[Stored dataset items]
Segment Open

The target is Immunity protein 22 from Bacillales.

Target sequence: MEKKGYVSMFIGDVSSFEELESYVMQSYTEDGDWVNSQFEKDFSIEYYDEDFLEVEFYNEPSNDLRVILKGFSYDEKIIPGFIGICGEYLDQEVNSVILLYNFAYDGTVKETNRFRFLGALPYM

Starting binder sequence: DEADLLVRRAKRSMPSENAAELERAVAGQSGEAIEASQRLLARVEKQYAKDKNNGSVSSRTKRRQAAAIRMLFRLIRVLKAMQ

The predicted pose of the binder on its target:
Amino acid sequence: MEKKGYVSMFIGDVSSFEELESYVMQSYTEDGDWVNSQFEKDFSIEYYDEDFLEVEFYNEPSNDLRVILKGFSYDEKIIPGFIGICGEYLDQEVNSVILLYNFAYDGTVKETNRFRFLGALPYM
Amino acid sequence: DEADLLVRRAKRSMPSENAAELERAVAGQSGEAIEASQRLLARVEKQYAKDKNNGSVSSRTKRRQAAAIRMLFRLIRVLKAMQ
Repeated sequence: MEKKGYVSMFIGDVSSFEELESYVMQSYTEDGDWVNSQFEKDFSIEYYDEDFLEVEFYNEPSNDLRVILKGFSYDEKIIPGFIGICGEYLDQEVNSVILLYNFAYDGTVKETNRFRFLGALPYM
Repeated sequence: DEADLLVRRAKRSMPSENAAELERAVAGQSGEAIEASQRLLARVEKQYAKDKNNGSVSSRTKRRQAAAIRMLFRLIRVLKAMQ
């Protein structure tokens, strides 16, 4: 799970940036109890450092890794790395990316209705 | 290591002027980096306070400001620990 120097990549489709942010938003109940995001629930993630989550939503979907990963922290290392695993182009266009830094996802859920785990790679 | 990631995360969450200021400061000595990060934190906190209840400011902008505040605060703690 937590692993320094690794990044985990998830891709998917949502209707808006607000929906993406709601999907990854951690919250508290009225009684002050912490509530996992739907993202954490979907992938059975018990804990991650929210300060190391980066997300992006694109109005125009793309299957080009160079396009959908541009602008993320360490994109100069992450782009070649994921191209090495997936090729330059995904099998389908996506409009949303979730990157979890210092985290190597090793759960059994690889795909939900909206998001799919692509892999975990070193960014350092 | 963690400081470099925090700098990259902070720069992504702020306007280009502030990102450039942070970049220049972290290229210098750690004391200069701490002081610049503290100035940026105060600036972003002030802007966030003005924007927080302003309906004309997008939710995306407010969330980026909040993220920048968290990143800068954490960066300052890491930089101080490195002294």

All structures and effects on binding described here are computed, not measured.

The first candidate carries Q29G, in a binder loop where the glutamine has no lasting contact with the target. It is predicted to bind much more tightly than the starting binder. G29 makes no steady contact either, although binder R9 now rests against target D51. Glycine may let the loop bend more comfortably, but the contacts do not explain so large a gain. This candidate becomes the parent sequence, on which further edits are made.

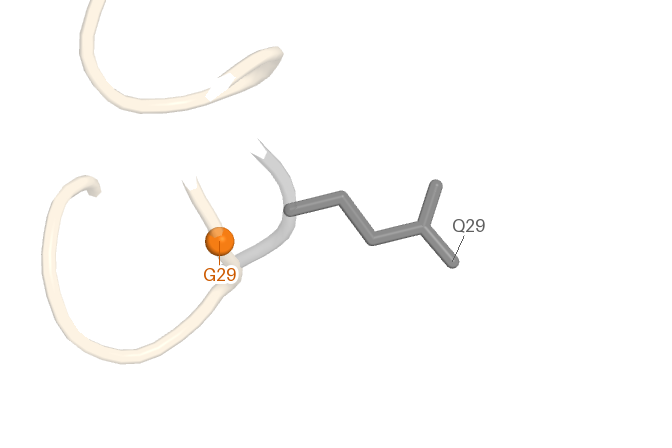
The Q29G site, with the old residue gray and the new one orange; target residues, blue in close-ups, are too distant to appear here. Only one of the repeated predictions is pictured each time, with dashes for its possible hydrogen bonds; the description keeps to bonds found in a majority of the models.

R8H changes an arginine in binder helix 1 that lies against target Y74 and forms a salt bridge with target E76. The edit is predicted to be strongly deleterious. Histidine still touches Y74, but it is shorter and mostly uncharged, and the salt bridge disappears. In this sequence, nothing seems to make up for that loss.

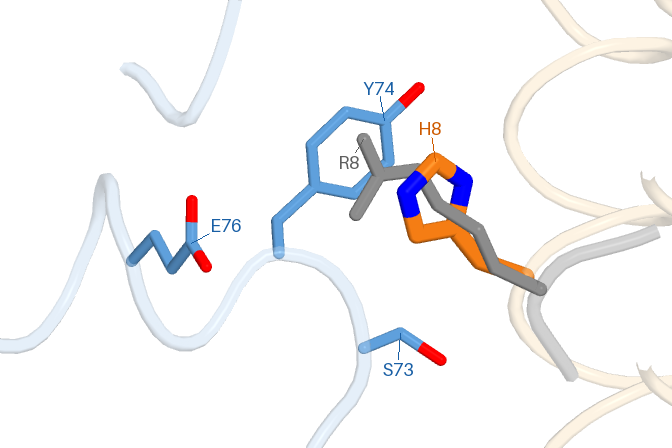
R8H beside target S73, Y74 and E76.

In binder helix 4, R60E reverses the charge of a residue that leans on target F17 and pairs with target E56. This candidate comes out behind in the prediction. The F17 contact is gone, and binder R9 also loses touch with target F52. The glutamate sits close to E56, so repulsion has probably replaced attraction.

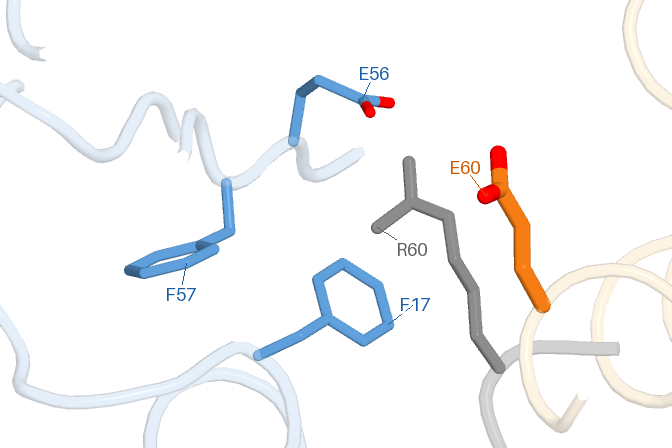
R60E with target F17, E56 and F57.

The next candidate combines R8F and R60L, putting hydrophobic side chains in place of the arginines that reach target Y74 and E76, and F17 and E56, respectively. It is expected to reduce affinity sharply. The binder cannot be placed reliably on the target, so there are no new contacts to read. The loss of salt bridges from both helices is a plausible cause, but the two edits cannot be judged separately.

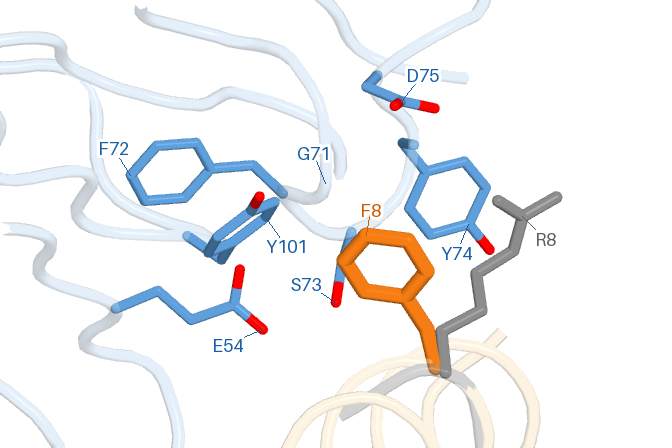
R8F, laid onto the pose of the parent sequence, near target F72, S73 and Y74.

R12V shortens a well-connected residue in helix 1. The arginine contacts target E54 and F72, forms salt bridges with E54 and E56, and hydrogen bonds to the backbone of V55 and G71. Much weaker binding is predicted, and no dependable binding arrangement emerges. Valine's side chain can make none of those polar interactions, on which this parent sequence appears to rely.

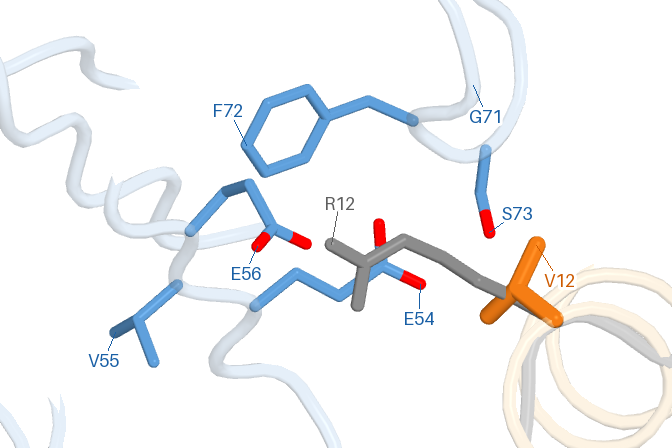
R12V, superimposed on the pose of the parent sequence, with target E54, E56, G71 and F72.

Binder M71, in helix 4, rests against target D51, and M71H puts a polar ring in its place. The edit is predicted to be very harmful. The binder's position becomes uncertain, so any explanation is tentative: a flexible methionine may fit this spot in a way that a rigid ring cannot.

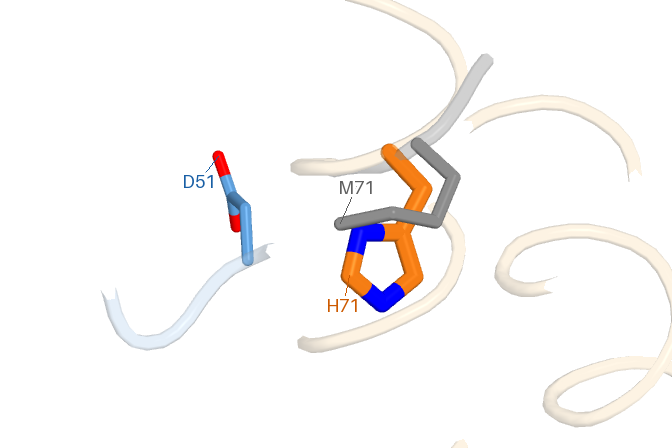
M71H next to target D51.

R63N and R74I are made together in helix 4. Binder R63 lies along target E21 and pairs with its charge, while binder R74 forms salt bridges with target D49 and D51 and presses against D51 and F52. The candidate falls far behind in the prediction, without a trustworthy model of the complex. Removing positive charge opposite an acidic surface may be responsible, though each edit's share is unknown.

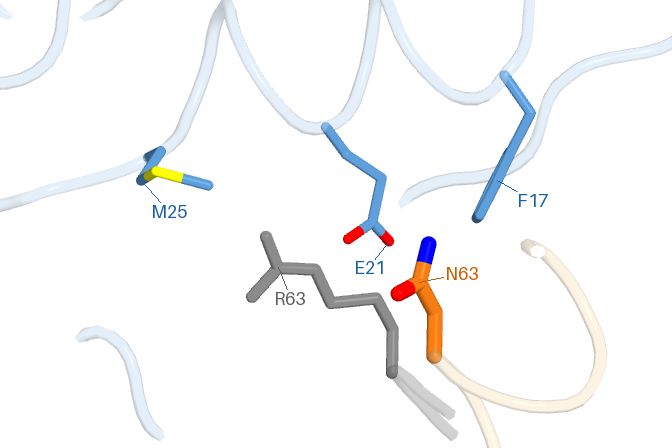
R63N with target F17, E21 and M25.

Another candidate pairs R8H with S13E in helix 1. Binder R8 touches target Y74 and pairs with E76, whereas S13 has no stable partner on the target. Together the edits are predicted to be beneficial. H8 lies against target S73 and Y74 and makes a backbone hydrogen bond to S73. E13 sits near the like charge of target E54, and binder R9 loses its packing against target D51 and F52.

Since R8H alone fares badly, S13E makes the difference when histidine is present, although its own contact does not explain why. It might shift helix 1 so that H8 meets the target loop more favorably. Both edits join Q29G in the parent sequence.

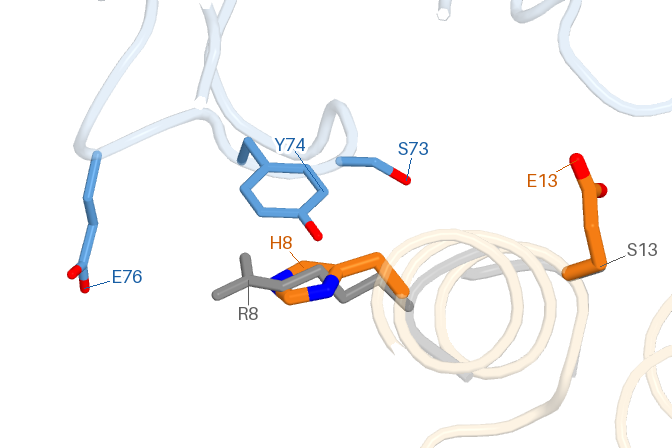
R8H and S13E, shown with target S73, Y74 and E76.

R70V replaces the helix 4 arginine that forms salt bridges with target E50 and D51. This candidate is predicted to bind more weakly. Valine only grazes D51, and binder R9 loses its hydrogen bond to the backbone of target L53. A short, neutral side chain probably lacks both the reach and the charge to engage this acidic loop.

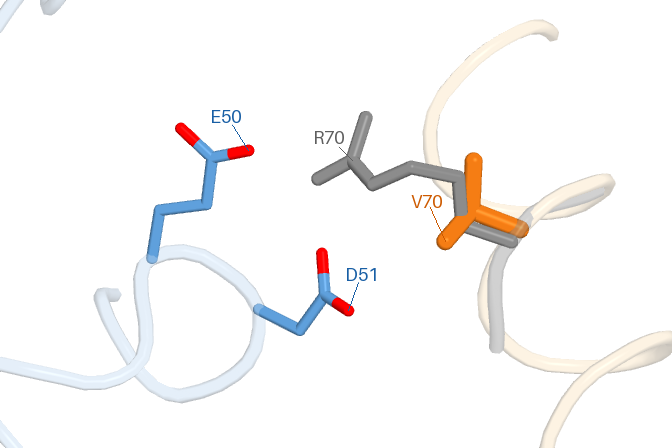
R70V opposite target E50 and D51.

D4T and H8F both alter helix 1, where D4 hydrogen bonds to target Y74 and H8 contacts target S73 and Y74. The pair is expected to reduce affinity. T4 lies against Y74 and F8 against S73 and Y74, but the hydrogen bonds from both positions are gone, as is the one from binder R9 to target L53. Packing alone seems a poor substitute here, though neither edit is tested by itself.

Segment Closed

_Instructions for the task_
With the pictures omitted, restate word for word the lines above from the line that has "Since R8H alone" up to and including the line that has "R70V opposite target E50 and D51.", and no other lines.

_Output_
Since R8H alone fares badly, S13E makes the difference when histidine is present, although its own contact does not explain why. It might shift helix 1 so that H8 meets the target loop more favorably. Both edits join Q29G in the parent sequence.

R8H and S13E, shown with target S73, Y74 and E76.

R70V replaces the helix 4 arginine that forms salt bridges with target E50 and D51. This candidate is predicted to bind more weakly. Valine only grazes D51, and binder R9 loses its hydrogen bond to the backbone of target L53. A short, neutral side chain probably lacks both the reach and the charge to engage this acidic loop.

R70V opposite target E50 and D51.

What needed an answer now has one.